__THE PROBLEM__
Go over the lines below, and when one contains the word "Varibaculum", copy it.

__DATASET EXCERPTS__
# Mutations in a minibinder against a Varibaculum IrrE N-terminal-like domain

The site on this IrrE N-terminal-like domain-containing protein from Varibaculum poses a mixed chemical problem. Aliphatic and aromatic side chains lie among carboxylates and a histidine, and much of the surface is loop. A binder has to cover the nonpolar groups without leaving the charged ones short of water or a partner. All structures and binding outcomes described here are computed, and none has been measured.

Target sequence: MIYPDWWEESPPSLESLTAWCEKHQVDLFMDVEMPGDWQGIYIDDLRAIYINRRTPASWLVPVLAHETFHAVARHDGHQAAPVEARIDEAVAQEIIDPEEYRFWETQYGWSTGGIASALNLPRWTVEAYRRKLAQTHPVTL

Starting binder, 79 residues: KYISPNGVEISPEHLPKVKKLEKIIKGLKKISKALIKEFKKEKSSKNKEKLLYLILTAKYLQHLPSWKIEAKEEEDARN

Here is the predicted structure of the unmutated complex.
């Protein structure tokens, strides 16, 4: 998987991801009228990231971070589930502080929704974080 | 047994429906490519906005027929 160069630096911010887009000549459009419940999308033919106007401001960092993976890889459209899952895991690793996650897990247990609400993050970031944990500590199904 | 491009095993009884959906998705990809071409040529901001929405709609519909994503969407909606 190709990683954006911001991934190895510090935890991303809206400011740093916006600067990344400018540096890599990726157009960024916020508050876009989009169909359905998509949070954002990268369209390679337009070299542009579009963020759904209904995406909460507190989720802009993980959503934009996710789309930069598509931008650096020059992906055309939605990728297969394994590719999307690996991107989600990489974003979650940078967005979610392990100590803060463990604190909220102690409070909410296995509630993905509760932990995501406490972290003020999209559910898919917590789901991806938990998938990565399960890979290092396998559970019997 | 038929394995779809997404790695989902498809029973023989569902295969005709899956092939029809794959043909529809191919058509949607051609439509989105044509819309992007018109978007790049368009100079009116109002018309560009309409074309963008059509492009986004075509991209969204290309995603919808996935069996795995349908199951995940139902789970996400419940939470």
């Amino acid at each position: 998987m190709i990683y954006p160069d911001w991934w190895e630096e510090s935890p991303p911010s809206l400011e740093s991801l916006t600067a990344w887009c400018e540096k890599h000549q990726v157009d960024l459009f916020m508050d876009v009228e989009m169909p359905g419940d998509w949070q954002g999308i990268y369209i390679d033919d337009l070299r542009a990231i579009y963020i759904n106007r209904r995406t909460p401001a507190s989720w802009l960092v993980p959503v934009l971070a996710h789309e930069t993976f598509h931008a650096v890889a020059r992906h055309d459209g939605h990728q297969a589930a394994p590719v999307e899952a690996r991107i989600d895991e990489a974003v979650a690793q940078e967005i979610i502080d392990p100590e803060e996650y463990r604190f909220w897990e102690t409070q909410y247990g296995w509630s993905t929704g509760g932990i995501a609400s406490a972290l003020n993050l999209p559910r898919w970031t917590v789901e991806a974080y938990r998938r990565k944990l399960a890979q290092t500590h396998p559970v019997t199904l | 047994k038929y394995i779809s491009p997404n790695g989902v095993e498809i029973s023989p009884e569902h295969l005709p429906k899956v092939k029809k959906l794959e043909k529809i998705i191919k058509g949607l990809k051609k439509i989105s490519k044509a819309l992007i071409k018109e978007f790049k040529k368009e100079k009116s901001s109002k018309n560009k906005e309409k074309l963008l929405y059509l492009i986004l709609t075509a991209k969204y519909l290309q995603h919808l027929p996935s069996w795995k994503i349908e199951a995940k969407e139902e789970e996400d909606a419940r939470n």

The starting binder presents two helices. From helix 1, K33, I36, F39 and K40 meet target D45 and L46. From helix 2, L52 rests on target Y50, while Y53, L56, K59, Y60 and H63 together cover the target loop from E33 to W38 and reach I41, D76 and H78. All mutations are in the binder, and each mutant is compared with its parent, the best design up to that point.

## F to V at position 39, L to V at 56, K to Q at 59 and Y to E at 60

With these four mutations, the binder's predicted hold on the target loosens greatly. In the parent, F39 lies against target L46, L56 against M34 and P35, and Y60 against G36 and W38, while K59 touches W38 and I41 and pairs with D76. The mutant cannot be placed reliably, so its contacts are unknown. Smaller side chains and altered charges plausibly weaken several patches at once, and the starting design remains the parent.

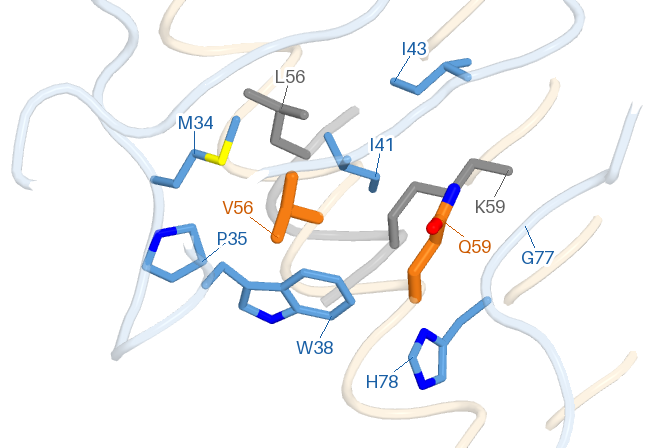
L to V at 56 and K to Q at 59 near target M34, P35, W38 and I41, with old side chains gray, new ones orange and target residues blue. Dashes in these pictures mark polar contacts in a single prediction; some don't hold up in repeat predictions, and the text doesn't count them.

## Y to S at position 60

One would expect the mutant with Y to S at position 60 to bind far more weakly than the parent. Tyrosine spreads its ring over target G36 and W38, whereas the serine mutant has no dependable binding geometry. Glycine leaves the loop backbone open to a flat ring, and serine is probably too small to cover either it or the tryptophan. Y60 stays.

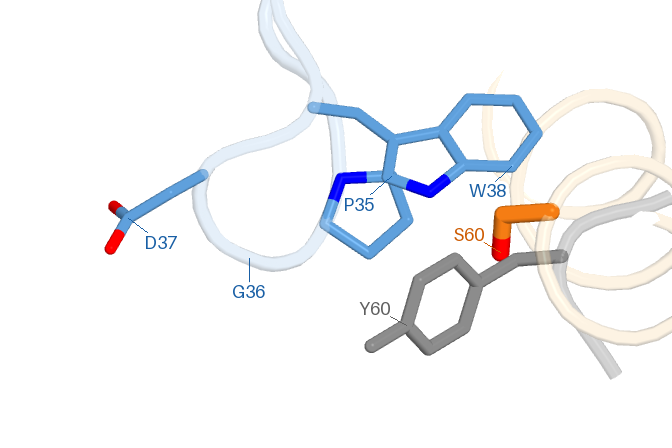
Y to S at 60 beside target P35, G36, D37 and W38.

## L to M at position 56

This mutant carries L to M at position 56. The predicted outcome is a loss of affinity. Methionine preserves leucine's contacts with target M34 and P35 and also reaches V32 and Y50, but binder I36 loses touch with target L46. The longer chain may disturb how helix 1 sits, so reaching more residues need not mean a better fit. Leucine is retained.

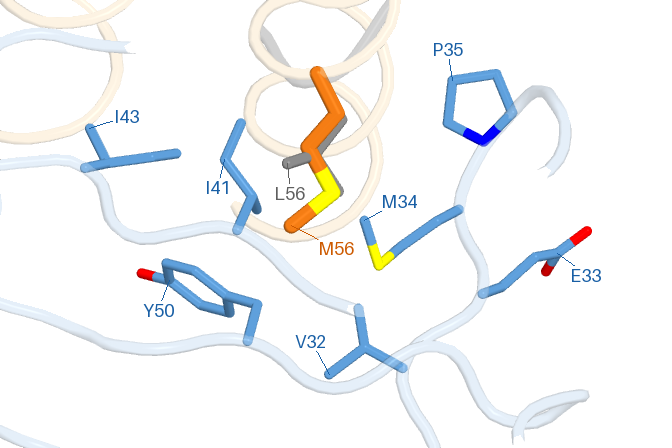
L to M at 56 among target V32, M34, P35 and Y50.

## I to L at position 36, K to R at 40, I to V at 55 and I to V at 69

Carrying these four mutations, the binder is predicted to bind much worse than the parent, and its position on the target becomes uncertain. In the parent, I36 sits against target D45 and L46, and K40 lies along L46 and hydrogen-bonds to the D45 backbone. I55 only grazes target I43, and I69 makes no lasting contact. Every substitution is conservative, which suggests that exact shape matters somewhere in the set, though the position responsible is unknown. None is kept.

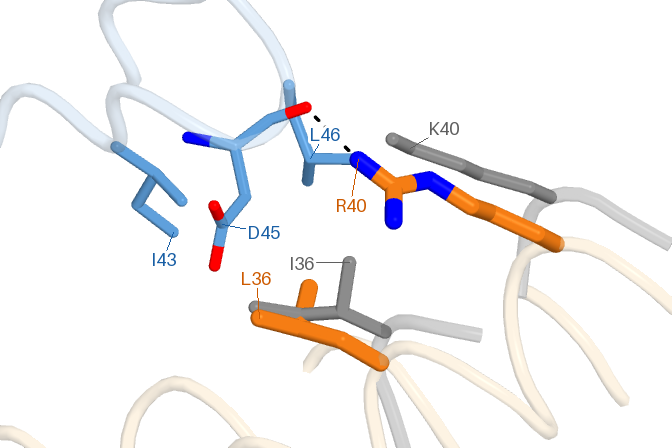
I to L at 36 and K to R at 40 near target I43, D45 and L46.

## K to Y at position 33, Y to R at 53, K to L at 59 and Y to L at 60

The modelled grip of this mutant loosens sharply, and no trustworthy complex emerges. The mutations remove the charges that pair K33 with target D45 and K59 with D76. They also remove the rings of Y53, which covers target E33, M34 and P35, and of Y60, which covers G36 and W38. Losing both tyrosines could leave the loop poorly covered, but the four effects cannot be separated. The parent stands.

* * *

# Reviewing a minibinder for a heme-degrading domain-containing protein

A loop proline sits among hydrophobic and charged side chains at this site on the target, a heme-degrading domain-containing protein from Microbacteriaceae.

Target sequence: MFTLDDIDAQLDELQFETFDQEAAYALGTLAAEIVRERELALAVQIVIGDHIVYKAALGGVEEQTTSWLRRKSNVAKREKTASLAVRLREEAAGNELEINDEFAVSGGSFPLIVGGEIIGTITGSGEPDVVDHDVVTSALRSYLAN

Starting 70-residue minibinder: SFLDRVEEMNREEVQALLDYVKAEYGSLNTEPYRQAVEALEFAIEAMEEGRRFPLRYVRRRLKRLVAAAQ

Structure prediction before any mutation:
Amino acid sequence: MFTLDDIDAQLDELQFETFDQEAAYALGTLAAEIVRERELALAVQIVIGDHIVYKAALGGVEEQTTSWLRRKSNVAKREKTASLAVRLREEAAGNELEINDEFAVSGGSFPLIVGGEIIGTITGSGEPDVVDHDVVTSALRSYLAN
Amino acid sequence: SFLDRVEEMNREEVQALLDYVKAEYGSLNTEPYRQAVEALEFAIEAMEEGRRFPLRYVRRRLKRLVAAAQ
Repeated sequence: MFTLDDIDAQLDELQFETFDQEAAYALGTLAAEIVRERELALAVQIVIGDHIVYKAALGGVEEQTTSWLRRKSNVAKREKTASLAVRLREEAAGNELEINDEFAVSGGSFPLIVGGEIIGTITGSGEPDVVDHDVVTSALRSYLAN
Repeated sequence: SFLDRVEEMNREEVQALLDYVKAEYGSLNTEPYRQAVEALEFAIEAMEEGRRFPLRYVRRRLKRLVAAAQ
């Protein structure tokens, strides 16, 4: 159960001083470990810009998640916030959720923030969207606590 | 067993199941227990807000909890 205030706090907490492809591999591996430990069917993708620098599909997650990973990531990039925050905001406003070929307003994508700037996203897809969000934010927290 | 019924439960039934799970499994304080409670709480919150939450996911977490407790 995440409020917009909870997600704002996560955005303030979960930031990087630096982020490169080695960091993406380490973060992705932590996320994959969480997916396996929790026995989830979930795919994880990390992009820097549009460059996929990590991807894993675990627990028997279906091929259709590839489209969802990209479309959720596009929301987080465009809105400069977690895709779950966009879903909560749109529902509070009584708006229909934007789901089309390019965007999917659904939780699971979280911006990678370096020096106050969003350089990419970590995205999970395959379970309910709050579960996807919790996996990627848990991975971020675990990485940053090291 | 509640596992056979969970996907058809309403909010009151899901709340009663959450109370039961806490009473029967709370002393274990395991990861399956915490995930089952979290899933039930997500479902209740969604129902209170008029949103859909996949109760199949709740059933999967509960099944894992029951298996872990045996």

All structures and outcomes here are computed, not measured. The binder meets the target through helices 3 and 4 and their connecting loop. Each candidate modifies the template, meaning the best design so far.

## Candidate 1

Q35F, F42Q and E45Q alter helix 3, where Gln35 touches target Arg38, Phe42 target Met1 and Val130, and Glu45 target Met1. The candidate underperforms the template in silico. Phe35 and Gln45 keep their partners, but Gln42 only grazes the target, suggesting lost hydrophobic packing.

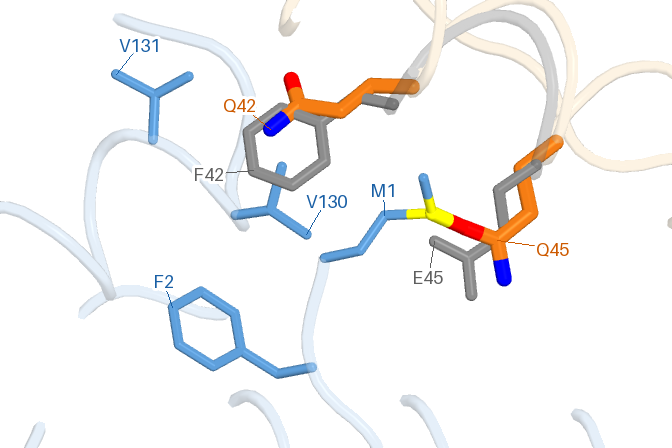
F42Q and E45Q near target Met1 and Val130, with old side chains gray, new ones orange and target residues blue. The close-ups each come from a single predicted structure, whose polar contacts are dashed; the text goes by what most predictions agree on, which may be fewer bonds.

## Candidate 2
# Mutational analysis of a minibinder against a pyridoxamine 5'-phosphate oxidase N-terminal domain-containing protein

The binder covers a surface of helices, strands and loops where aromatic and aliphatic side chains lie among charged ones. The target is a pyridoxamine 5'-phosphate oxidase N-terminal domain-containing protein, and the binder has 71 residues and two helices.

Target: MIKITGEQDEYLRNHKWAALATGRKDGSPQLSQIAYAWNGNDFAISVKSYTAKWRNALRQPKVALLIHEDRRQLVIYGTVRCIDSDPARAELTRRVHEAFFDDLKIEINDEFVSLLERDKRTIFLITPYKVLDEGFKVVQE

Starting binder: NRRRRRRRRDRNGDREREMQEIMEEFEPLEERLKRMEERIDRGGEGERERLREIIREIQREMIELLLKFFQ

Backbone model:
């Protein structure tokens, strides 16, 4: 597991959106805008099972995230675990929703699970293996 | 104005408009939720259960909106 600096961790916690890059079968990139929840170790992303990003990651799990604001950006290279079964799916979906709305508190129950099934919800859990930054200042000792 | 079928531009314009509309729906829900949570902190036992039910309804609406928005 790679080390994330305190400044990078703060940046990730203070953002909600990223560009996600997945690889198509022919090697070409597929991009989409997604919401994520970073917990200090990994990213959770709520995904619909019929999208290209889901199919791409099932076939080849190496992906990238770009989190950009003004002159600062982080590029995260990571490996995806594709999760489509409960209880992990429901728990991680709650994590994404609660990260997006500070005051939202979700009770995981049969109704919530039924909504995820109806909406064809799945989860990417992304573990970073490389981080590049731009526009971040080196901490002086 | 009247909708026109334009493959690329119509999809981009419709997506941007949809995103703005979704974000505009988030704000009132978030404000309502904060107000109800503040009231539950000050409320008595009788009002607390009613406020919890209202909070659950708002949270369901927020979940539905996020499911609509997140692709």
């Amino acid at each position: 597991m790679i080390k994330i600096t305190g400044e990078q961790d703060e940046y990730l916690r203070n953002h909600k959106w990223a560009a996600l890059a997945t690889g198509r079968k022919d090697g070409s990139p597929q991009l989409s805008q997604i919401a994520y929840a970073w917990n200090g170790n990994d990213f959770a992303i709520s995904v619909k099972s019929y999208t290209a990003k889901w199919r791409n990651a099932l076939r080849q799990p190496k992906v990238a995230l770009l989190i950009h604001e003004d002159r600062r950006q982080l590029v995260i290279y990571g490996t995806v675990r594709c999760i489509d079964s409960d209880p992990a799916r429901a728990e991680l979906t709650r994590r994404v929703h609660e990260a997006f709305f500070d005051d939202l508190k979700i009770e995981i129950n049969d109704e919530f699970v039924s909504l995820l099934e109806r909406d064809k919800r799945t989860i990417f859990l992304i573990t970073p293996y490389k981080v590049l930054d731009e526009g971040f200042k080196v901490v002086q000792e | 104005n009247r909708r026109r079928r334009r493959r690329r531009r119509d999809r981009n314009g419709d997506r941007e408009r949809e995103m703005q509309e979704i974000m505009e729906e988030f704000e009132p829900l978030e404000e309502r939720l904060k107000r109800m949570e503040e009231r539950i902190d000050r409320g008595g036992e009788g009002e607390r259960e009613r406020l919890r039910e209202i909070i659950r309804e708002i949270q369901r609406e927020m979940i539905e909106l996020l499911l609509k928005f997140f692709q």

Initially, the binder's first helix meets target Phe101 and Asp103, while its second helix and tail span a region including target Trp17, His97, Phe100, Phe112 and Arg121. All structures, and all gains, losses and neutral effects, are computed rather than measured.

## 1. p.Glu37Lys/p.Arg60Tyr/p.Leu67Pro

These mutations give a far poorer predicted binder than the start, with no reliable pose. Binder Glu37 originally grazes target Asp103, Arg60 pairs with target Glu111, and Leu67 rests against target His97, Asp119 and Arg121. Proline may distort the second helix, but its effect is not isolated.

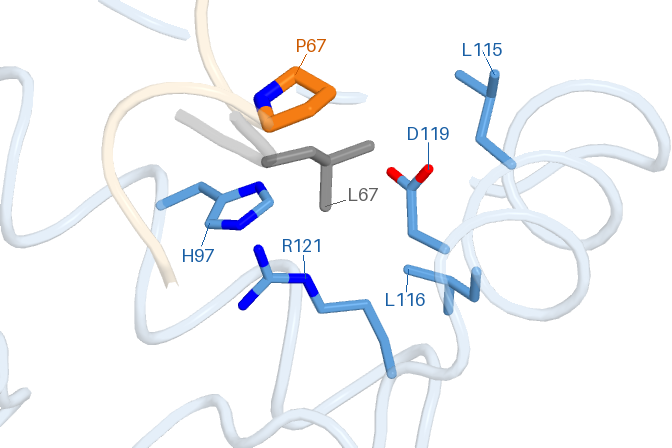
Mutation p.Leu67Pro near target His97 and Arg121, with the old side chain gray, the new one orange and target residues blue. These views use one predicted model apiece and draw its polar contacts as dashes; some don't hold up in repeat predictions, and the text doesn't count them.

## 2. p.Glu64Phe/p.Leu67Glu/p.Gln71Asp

__OUTPUT FOR THIS EXERCISE__
# Mutations in a minibinder against a Varibaculum IrrE N-terminal-like domain
The site on this IrrE N-terminal-like domain-containing protein from Varibaculum poses a mixed chemical problem. Aliphatic and aromatic side chains lie among carboxylates and a histidine, and much of the surface is loop. A binder has to cover the nonpolar groups without leaving the charged ones short of water or a partner. All structures and binding outcomes described here are computed, and none has been measured.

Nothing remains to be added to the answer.